▸ DATASET CONTENT:
○ ○ ○

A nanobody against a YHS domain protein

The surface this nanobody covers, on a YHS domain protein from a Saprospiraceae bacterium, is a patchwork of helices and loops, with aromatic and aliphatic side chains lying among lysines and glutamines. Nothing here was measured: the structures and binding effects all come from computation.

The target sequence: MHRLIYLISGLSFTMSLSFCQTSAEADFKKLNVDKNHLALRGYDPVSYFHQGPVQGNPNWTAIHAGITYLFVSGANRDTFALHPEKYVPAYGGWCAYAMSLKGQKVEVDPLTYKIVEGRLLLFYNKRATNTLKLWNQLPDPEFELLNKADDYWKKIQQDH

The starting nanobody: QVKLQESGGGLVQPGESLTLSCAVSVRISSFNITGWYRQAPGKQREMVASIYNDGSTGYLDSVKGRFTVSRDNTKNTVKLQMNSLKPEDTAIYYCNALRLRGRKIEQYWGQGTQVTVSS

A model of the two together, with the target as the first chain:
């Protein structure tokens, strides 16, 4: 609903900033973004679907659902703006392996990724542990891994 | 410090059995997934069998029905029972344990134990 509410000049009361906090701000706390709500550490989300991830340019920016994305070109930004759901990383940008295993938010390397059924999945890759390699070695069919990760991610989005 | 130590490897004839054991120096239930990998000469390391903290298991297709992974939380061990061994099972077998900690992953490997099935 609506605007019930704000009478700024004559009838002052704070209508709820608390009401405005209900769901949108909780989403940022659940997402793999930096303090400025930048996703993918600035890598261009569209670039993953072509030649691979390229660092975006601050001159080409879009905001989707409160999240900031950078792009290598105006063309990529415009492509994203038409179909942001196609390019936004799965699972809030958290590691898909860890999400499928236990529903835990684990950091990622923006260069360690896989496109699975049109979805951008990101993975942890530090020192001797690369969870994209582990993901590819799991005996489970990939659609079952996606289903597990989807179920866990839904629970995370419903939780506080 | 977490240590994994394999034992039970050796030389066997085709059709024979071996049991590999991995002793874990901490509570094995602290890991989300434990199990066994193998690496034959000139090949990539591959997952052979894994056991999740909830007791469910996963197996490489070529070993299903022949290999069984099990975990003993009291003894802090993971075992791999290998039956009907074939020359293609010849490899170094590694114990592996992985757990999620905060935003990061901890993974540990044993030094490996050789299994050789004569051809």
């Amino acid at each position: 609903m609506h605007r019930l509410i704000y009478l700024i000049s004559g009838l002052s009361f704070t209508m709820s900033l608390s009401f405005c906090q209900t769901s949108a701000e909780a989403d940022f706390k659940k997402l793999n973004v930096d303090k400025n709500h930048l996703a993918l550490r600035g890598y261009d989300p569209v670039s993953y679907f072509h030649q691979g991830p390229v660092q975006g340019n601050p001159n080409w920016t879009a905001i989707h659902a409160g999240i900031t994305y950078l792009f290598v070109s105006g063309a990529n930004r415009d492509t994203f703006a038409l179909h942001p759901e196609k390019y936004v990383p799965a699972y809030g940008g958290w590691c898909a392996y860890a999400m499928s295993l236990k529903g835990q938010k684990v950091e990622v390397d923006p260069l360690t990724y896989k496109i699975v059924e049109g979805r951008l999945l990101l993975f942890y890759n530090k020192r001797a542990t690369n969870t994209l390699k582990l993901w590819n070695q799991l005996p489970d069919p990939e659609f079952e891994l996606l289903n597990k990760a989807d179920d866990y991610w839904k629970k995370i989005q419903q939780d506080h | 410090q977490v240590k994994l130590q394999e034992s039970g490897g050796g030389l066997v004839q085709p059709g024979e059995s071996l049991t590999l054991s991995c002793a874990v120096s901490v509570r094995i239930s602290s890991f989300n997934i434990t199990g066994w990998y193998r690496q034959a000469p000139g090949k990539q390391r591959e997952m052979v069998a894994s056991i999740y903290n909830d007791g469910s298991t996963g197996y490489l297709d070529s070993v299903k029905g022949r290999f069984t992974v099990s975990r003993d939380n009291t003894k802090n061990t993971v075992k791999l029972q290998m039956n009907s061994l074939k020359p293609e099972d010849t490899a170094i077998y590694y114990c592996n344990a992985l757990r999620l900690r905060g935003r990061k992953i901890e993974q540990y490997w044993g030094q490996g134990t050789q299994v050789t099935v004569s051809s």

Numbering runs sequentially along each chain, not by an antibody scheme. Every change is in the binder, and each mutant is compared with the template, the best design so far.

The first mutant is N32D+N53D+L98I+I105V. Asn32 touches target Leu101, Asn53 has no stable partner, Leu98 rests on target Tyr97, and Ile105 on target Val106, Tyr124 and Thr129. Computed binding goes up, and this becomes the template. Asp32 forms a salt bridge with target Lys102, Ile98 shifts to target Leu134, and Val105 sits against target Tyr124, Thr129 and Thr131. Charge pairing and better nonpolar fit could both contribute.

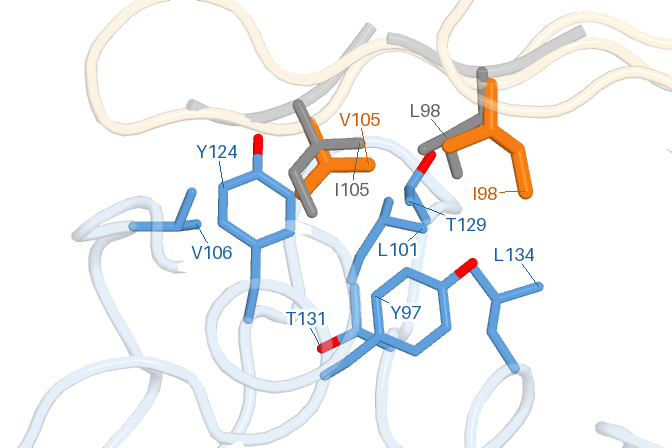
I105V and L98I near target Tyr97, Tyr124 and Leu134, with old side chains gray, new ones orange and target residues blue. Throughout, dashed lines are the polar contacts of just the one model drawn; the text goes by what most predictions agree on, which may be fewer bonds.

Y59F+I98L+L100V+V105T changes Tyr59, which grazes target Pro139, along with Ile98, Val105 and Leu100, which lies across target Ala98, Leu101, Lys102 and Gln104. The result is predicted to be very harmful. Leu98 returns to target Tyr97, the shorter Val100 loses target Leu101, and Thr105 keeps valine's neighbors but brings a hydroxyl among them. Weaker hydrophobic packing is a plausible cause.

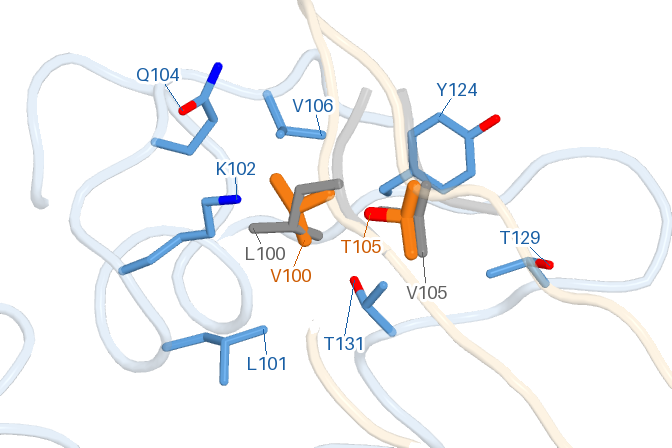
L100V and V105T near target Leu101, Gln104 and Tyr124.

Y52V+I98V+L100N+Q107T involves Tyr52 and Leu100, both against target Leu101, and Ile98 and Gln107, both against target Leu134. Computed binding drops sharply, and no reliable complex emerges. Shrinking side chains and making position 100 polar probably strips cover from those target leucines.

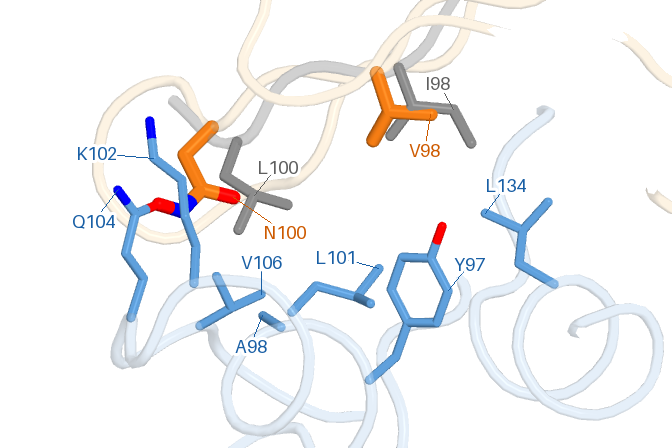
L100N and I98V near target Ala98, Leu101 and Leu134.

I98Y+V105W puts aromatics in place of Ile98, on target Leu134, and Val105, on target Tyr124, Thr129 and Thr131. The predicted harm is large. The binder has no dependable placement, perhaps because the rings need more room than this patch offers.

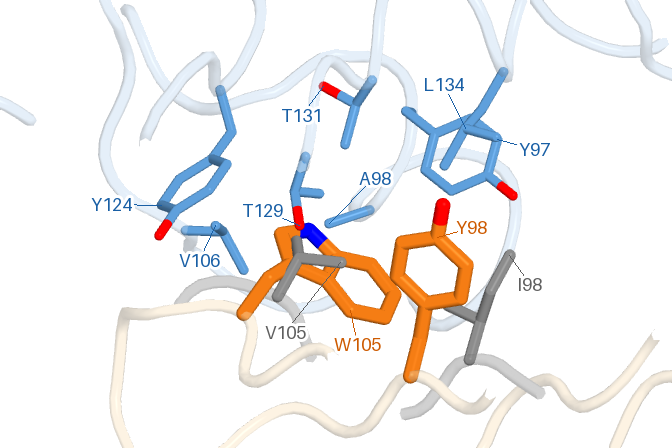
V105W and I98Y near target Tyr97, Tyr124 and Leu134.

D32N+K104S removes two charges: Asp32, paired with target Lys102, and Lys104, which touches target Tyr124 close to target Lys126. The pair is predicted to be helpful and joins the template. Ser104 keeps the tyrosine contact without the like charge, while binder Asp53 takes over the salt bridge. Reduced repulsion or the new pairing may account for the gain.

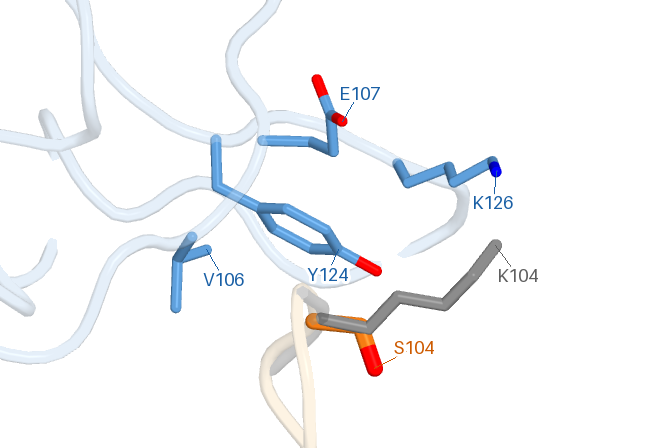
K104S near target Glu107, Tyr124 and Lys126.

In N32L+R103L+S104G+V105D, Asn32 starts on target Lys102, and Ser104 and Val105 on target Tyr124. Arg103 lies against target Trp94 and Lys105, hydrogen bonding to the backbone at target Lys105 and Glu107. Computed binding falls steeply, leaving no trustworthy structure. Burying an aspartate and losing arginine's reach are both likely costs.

○ ○ ○

Could you find each line in the entries that contains the string "first" and copy it?

▸ REPLY:
A model of the two together, with the target as the first chain:
The first mutant is N32D+N53D+L98I+I105V. Asn32 touches target Leu101, Asn53 has no stable partner, Leu98 rests on target Tyr97, and Ile105 on target Val106, Tyr124 and Thr129. Computed binding goes up, and this becomes the template. Asp32 forms a salt bridge with target Lys102, Ile98 shifts to target Leu134, and Val105 sits against target Tyr124, Thr129 and Thr131. Charge pairing and better nonpolar fit could both contribute.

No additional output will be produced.